The old man shrugs, rubbing at his new leg again. "He never told us. Me and Sol were back at work on Boxing Day. The Captain called us up at noon, bellowing at us for being late. Vice made some serious inroads to the local Mob and an anonymous donation to a local community youth programme got the Streetside Flyers almost another two seasons, almost to a sector play-off, even winning a cup or two along the way."
She turns her j-pad back on with a grunt. "Very inspiring."
He stands out of the non-regulation armchair and picks up his empty teacup. He takes a moment to experiment with his new leg before jogging to the compact-o-kitch. The leg beeps in protest. "Ow, ow, ow," he says and curses as he props himself up against the sink.
"Let it bed in," she calls. "48 hours."
He sticks his tongue out at her and makes another cup of tea. He doesn't offer her anything. "You have to trust the people in the system," he says. "It's the one thing Sol was right about, the one thing that meant a damn about the whole NYPD, the whole Justice Department. The people in them. If the SJS are poking around, they're vetting you for a sensitive mission. If they were after you, you'd never see them coming. They want you to see them, watch how you react. It's all pretty standard."
"I guess," she says, "but it was the psis that got me thinking."
"Psi Division?"
"Yeah. Six shifts out of the last ten I've been partnered or liasoned with a psi judge. My average is two a month, maximum."

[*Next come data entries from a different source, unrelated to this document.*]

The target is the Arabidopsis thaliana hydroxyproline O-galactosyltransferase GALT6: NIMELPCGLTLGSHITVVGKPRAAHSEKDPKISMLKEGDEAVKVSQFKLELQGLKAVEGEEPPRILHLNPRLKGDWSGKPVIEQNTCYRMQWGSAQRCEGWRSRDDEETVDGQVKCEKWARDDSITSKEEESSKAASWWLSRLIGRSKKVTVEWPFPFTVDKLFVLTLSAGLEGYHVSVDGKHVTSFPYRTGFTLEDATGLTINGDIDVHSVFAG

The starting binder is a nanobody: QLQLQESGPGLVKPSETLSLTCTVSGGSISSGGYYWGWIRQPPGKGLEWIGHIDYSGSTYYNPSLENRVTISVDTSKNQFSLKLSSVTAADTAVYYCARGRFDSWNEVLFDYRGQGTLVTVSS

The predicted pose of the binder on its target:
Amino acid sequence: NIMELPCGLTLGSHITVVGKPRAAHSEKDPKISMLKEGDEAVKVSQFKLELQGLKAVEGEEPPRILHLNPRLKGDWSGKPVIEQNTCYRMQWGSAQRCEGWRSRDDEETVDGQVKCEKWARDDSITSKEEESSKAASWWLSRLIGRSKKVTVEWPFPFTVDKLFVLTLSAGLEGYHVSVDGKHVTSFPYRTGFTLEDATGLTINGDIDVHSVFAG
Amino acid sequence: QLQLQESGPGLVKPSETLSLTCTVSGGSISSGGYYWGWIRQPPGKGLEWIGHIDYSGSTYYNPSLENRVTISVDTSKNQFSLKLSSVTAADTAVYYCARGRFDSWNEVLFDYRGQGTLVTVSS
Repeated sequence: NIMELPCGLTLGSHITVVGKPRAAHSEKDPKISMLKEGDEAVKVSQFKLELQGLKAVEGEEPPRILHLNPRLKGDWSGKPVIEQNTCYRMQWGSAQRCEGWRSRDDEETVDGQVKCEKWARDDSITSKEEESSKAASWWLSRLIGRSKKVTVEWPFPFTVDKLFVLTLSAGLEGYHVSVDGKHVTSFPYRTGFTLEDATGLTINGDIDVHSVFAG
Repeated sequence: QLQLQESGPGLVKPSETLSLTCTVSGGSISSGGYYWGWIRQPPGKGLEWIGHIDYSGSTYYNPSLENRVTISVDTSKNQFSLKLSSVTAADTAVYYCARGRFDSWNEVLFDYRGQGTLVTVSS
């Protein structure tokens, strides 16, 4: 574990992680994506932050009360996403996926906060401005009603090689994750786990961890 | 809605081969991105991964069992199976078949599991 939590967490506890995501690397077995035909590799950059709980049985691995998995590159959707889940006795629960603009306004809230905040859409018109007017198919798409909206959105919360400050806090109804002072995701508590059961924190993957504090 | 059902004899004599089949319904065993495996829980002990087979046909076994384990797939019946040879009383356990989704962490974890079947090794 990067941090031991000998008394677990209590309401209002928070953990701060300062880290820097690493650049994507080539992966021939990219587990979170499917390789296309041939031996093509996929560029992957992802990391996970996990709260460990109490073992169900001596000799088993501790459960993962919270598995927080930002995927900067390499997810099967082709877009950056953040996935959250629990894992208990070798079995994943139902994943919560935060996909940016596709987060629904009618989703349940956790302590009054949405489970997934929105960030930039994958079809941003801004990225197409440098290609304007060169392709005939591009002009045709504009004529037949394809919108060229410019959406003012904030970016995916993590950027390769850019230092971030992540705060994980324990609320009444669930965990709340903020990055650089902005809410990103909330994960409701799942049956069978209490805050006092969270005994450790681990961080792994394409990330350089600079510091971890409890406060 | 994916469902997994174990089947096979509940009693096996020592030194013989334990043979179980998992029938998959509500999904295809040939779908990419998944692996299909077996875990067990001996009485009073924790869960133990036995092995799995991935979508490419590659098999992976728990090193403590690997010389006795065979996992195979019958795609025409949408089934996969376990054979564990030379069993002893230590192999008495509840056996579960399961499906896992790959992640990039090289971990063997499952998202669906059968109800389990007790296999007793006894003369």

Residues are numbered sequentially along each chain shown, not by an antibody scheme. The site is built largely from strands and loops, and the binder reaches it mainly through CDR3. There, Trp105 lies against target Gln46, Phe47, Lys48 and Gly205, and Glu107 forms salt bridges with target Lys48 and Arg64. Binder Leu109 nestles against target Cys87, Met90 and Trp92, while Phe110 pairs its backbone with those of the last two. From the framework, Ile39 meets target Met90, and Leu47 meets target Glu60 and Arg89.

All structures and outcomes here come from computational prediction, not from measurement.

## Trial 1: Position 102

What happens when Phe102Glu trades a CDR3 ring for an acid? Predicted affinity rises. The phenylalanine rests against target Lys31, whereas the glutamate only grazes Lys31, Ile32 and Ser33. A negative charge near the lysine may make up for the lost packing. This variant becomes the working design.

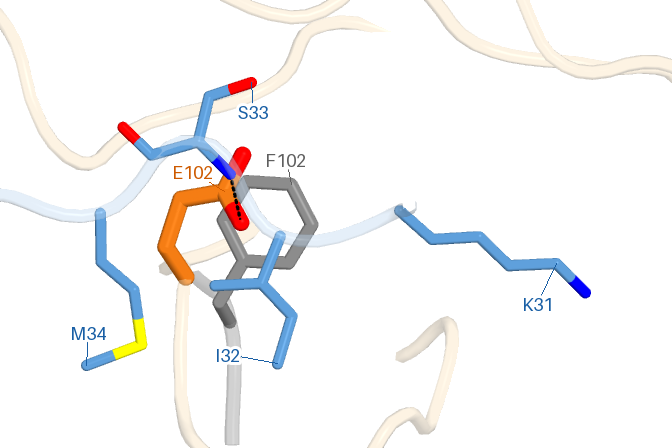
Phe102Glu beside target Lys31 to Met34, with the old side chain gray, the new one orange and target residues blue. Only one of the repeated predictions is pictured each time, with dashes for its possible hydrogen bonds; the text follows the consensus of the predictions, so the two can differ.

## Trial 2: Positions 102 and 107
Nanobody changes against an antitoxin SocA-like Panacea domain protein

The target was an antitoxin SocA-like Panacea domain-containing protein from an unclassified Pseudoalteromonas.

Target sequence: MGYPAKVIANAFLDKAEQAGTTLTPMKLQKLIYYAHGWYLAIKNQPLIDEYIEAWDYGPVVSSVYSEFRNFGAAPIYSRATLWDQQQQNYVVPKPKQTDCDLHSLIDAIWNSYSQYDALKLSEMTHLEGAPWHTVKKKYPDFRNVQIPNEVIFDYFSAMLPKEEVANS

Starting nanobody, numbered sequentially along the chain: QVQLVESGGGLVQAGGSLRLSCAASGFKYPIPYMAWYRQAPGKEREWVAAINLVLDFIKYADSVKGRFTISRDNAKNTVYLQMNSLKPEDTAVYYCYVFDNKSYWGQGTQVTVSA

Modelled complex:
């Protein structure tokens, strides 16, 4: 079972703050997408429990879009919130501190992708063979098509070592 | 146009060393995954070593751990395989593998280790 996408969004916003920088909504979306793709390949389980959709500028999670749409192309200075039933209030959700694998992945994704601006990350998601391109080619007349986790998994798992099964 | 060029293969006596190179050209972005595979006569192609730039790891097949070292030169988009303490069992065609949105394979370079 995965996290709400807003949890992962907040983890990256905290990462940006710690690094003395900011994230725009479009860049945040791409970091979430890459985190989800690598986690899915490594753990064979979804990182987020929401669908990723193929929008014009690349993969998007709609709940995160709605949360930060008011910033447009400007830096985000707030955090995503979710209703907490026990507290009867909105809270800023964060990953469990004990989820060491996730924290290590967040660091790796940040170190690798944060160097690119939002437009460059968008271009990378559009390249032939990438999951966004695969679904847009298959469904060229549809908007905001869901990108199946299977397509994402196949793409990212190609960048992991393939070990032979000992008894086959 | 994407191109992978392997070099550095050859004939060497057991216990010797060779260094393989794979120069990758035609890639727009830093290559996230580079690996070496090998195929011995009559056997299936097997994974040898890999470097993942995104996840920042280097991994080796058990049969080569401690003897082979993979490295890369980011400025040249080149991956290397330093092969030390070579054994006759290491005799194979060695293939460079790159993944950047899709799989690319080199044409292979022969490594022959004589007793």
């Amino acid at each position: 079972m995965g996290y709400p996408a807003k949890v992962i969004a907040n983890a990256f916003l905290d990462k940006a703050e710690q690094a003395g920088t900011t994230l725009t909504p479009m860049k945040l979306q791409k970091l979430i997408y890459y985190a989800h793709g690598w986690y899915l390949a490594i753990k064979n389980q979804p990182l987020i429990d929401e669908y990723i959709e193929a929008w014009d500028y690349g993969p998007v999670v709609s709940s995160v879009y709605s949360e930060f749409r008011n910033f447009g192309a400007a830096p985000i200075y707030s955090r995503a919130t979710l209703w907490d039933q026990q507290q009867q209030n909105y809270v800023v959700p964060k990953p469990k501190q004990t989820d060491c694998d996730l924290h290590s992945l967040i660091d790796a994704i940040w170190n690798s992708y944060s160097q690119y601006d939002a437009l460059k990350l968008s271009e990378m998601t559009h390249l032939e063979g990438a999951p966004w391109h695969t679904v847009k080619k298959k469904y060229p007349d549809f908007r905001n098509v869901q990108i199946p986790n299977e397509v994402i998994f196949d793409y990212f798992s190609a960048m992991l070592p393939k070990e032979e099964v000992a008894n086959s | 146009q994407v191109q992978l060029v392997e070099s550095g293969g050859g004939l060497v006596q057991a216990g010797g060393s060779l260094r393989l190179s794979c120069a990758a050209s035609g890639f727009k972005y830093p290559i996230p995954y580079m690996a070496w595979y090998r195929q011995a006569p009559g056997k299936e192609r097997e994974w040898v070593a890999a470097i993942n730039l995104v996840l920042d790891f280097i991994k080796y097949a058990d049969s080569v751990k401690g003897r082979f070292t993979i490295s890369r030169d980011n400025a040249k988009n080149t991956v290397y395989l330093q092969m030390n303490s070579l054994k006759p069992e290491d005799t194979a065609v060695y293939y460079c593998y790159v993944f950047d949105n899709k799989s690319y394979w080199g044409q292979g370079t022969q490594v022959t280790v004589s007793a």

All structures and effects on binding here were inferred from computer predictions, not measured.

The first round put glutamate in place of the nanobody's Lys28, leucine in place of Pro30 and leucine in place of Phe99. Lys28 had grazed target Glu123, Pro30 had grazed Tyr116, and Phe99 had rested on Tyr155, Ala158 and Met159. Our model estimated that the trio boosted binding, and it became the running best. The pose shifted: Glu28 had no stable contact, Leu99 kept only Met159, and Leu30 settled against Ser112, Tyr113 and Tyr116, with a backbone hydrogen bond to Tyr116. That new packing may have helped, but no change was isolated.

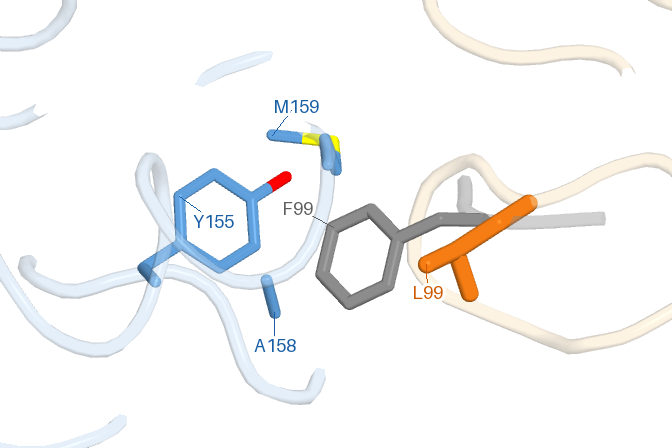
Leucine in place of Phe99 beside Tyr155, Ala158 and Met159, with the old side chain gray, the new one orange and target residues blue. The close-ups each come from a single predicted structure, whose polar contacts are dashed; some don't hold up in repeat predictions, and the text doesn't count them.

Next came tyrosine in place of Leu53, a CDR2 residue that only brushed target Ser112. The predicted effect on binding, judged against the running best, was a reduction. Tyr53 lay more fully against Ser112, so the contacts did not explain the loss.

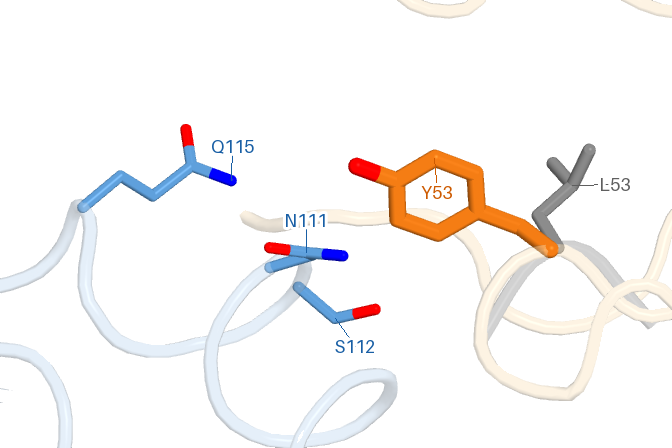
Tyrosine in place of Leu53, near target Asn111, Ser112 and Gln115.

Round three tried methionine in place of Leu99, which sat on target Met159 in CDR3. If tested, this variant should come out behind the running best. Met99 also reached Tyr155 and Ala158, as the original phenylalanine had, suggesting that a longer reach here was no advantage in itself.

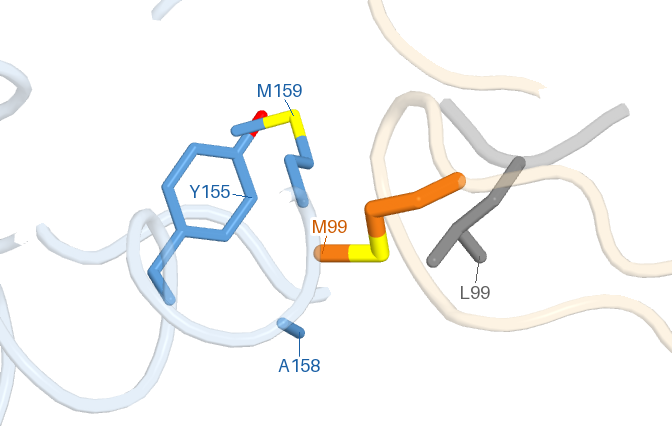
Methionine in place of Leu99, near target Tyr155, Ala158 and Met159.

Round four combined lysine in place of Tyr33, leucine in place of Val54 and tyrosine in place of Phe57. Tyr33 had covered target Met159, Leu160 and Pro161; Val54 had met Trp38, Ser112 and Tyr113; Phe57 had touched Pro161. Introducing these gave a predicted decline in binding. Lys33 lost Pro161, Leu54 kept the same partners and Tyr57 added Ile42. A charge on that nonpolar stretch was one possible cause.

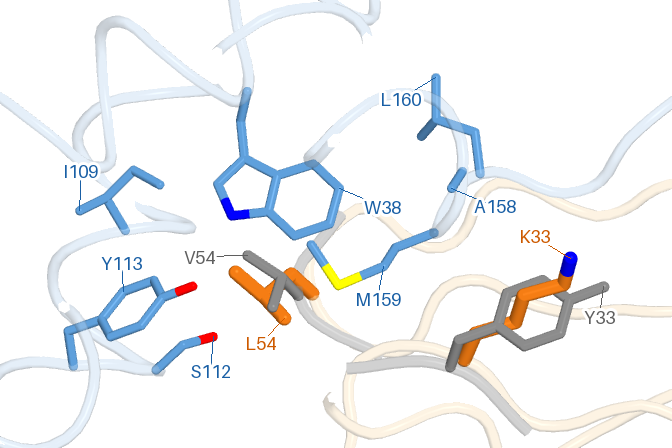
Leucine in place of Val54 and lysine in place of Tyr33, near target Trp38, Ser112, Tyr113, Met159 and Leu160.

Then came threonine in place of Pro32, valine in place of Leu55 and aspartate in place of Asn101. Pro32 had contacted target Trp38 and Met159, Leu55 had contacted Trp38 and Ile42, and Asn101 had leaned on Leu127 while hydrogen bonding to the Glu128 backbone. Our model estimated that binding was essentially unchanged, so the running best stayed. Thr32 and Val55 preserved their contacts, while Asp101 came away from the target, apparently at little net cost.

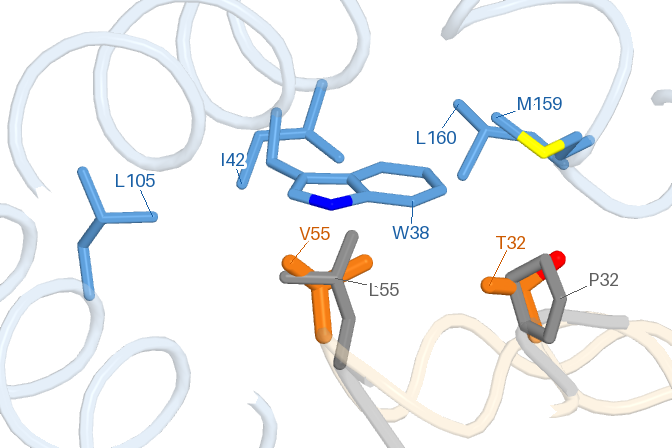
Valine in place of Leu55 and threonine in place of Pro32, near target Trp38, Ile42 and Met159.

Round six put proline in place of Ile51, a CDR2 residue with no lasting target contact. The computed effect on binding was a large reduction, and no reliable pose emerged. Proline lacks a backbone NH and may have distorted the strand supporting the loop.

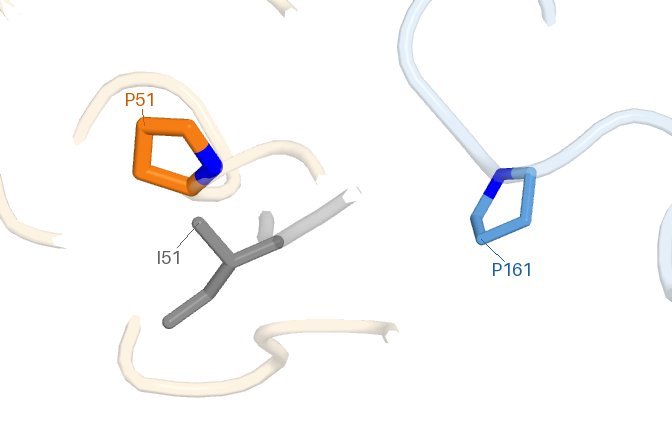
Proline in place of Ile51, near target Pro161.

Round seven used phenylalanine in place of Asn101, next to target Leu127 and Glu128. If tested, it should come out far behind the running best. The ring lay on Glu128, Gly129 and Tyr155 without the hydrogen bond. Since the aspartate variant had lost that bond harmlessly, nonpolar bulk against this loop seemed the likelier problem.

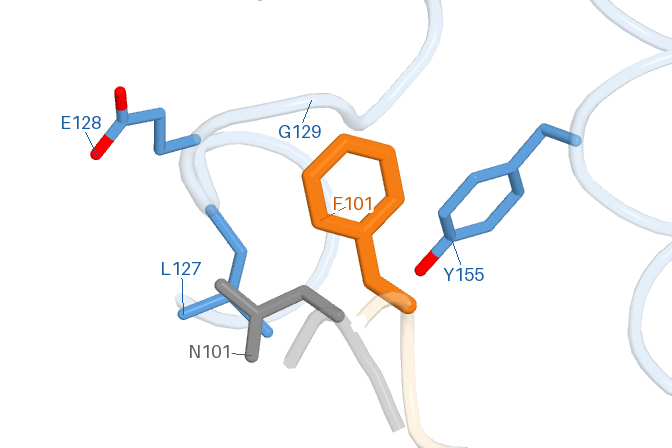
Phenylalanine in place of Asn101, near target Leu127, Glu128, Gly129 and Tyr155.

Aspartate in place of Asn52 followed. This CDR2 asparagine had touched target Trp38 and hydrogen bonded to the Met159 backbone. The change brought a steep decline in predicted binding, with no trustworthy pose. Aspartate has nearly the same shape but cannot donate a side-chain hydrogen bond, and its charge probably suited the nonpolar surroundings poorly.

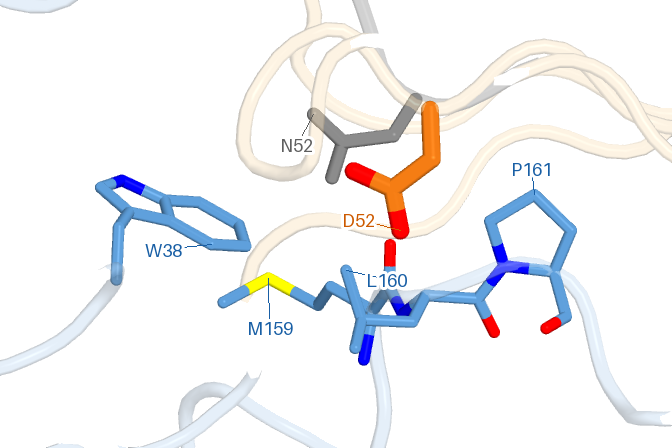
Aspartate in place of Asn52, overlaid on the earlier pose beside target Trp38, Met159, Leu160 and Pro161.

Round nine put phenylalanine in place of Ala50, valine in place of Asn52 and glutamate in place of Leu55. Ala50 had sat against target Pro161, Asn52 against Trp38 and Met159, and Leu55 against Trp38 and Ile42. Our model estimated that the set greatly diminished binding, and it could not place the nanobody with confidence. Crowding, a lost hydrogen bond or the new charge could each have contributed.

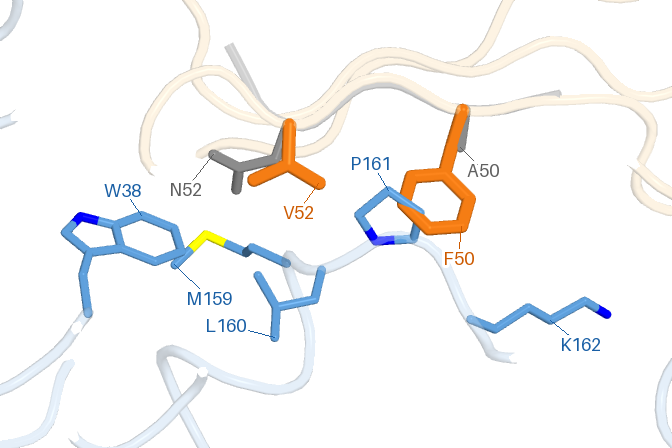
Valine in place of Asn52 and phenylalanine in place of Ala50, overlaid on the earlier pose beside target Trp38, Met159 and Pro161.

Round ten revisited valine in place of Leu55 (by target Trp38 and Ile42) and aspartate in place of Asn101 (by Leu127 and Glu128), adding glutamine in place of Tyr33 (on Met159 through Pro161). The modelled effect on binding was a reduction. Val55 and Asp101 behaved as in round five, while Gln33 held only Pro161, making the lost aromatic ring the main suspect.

He returns to his chair, walking a little stiffly, and settles back down. "There have been some really weird rumours coming out of Psi Division lately," he takes a sip of tea. "But then what's new, right? That freakshow is just prime rumour food on a continuous basis. There was something about a giant goat last month, I seem to recall. Or was it a ram? Whatever, the usual nonsense. Lately, though, something seems to have caught their attention."
"Some of the psis mentioned a prophecy, tried to pass it off as no big thing when I overheard."
"They say it's about some super-judge, some great future leader, at the moment still a child."
"Judge Child," she says, her voice a whisper. "That's what Judge Dredd said. He was talking to the Sector Chief, said those words when I walked in then changed the subject real fast. Dredd asked me a routine question, about deployment, I answered and he left. But he looked at me for a long time before he went."
"Well," the old Instructor says, blowing the steam off his mug, "the conclusion seems logical enough. Judge Dredd is leading a team to find this Judge Child that's got Psi Division so wound up..."
Her hand flies to her mouth. "And he thinks I'm this Judge Child? This great future leader?"
He stares at her, his mouth hanging open. He shakes his head. "No," he says. "No, I don't think anybody thinks that, Judge." He laughs, then, and she frowns and demands to know what's so funny as her street comportment bubbles up. "It's that, after all these years, sometimes you are the same naive cadet I ran into under Una Stubbs all those years ago, the one who thought the robots wouldn't find her. No. I was going to say, you're being vetted for Dredd's team."
"Yes," a brief chain of chuckles escapes her control before she can adjust her grip. "That's the more likely interpretation, of course."
"I like that your first instinct was Future Queen, though," he says with a big grin, "I think that's classy."